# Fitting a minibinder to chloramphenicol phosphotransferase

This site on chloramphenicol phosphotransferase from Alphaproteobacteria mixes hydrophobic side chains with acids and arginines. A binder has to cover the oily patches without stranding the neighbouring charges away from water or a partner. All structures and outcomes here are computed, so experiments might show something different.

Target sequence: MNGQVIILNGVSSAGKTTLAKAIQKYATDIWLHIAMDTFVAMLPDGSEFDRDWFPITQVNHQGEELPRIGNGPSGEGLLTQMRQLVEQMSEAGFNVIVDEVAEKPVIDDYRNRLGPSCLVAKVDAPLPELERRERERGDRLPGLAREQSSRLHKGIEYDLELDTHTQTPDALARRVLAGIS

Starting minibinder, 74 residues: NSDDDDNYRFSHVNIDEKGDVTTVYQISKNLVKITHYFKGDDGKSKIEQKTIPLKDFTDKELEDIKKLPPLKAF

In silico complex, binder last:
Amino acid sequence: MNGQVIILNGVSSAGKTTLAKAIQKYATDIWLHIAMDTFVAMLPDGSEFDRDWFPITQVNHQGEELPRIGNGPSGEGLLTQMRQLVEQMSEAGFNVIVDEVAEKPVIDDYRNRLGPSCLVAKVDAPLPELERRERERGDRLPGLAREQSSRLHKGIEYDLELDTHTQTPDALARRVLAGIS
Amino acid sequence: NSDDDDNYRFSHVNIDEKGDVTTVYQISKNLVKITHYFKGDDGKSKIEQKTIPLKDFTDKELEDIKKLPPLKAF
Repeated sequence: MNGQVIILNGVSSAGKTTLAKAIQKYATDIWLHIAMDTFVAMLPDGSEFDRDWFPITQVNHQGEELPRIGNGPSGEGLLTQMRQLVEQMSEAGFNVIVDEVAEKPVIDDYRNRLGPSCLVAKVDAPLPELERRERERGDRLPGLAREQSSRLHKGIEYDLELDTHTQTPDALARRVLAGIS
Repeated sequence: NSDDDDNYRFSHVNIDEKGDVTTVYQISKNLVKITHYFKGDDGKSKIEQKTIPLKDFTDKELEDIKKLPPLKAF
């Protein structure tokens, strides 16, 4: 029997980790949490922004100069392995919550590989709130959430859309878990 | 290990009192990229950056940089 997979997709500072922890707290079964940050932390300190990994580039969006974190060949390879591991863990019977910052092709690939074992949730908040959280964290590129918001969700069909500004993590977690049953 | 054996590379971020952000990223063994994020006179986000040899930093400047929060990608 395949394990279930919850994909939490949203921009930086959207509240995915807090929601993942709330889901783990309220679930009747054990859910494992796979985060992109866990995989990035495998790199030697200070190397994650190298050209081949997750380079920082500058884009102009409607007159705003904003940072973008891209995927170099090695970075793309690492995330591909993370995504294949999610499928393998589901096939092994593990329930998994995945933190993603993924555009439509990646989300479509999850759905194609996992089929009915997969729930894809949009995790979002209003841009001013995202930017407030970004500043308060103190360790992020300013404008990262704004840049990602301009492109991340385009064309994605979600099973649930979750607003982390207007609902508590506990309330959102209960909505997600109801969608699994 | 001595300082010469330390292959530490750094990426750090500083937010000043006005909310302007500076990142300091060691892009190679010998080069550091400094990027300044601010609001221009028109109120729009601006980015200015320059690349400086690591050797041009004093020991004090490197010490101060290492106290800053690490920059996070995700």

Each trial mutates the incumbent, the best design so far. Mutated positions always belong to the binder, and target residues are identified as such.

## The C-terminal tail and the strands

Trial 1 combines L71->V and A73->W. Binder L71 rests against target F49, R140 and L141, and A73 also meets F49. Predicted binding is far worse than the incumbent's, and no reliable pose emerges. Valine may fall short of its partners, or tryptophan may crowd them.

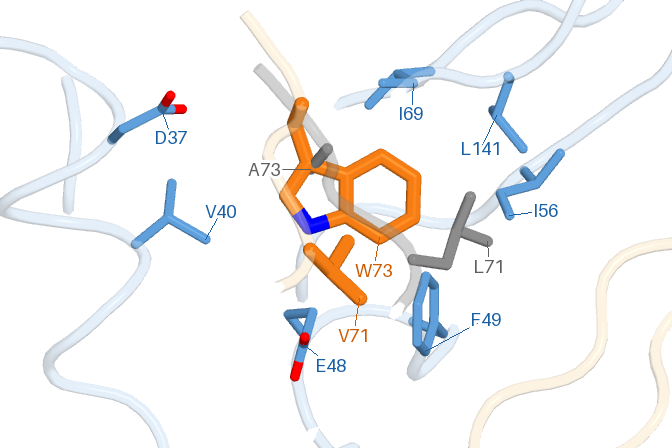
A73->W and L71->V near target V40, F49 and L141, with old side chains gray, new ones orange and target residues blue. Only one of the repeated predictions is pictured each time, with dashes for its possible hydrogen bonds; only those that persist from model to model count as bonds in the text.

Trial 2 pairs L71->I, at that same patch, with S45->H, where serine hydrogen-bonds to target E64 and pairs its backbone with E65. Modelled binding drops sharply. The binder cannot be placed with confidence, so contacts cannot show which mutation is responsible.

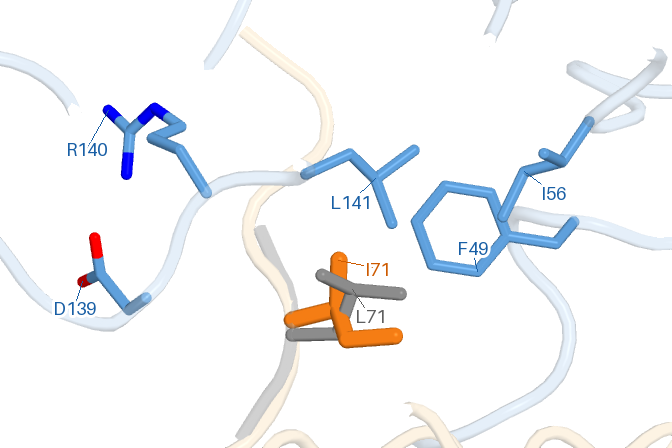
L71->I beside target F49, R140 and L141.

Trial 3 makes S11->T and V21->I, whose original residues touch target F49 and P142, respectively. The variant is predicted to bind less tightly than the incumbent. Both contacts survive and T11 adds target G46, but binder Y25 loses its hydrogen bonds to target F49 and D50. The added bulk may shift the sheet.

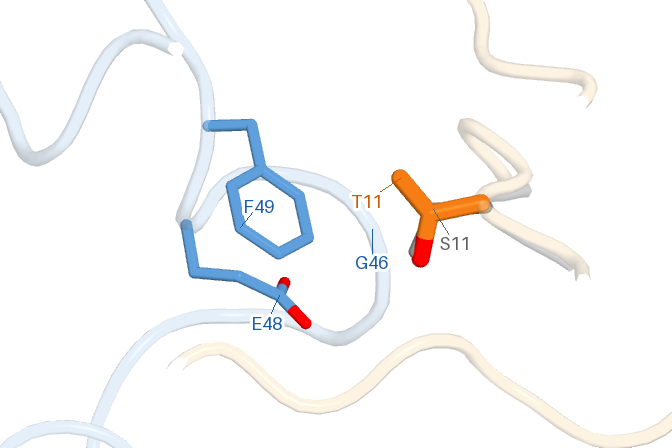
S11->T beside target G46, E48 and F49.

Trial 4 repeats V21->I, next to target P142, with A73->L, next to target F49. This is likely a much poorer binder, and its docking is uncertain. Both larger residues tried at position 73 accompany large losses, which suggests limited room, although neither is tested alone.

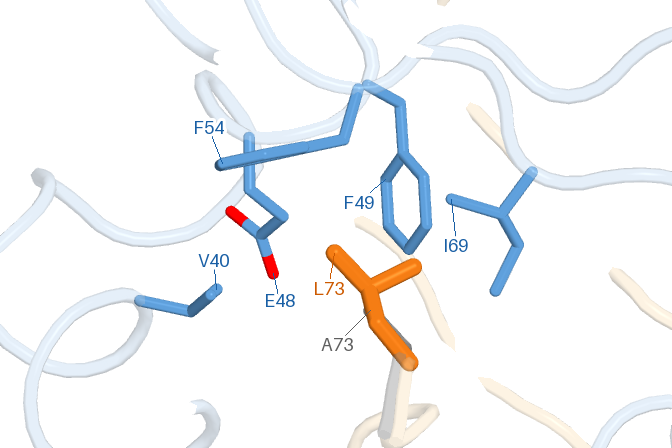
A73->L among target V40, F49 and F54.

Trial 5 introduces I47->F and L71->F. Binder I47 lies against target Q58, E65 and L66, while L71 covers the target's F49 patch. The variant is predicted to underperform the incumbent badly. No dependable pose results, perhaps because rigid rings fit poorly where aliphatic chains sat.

---

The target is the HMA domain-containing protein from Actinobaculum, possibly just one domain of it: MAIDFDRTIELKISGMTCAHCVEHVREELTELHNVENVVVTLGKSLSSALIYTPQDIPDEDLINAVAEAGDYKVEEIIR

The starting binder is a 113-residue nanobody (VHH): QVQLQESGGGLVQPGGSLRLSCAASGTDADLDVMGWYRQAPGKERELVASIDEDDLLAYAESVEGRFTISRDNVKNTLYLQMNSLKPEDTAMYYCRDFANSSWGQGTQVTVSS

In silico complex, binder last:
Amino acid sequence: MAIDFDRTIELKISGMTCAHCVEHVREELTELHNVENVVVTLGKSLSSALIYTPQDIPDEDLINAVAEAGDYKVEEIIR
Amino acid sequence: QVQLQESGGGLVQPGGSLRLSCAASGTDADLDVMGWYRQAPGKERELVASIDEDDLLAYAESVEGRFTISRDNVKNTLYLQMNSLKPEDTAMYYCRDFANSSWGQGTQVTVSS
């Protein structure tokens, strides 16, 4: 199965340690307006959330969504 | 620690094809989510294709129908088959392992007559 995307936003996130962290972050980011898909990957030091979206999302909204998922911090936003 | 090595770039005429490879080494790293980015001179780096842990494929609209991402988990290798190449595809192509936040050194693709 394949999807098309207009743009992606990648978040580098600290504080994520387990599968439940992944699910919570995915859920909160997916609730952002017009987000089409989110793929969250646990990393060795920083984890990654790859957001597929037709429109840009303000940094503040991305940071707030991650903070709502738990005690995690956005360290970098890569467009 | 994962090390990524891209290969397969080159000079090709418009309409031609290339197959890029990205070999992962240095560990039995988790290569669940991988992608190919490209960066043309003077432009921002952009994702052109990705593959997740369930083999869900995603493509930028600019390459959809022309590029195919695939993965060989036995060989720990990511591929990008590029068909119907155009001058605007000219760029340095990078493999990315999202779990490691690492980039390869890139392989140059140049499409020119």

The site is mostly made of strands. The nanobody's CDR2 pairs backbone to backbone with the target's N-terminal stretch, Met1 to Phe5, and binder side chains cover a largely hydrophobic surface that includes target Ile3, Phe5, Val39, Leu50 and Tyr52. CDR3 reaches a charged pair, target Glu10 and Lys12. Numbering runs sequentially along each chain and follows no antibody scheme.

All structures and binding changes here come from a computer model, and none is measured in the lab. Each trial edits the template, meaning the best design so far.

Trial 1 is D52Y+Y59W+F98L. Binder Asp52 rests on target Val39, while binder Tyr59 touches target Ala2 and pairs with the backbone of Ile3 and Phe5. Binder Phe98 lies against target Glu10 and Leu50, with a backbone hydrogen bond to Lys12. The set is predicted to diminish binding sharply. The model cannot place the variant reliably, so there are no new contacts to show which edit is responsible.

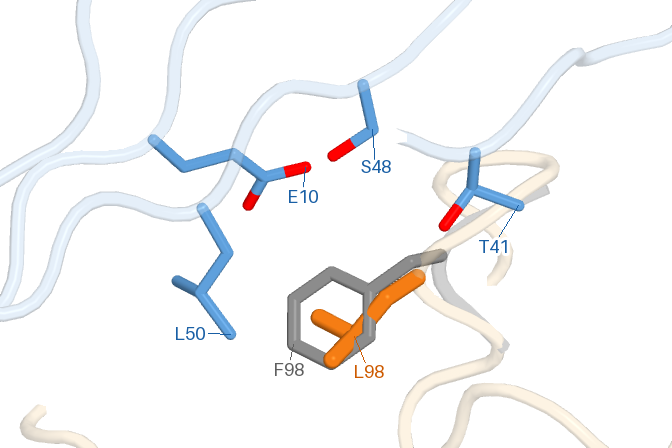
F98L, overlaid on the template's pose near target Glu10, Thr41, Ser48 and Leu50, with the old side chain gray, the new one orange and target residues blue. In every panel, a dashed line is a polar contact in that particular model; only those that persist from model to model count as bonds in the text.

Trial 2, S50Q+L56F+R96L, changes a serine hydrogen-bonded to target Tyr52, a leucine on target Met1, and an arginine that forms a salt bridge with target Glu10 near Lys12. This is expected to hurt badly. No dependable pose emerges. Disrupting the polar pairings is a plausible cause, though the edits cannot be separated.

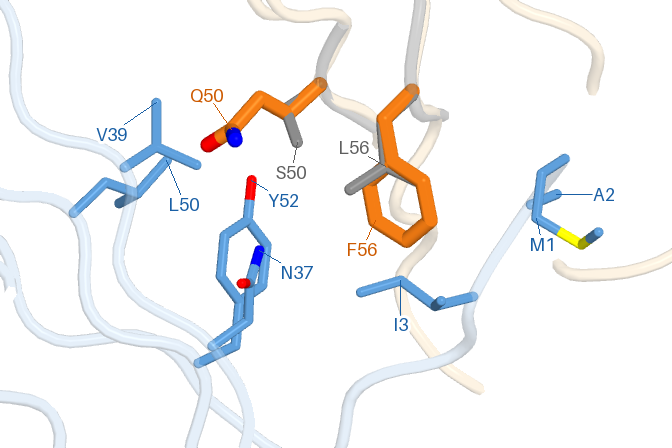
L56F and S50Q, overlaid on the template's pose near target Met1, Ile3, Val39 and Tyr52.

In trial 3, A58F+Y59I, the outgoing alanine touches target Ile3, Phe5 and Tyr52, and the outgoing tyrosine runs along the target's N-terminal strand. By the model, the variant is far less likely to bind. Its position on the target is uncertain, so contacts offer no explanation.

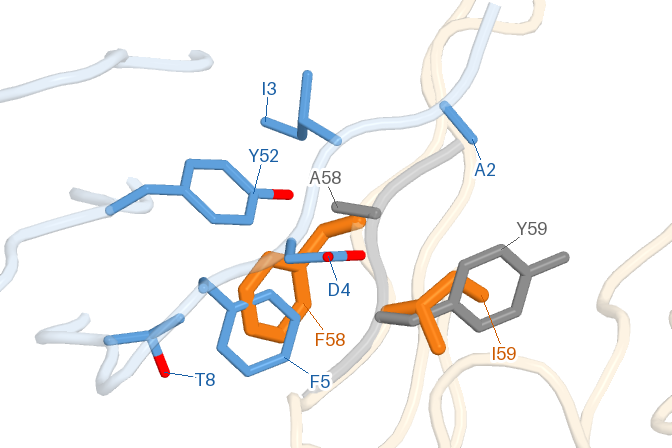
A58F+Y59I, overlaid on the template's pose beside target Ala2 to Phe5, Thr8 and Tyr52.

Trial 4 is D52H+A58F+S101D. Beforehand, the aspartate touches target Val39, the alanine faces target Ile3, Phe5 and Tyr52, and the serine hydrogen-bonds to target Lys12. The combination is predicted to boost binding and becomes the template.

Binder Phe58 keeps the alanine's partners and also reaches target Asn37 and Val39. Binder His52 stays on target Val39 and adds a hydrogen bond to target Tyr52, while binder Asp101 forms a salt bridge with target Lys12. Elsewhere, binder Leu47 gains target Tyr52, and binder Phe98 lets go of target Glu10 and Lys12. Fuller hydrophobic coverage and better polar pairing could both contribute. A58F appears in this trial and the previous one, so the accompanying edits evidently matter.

### INSTRUCTIONS FOR THE TASK
If a line in the entries above has the word "MAIDFDRTIELKISGMTCAHCVEHVREELTELHNVENVVVTLGKSLSSALIYTPQDIPDEDLINAVAEAGDYKVEEIIR", copy it.

### WRITTEN ANSWER
The target is the HMA domain-containing protein from Actinobaculum, possibly just one domain of it: MAIDFDRTIELKISGMTCAHCVEHVREELTELHNVENVVVTLGKSLSSALIYTPQDIPDEDLINAVAEAGDYKVEEIIR
Amino acid sequence: MAIDFDRTIELKISGMTCAHCVEHVREELTELHNVENVVVTLGKSLSSALIYTPQDIPDEDLINAVAEAGDYKVEEIIR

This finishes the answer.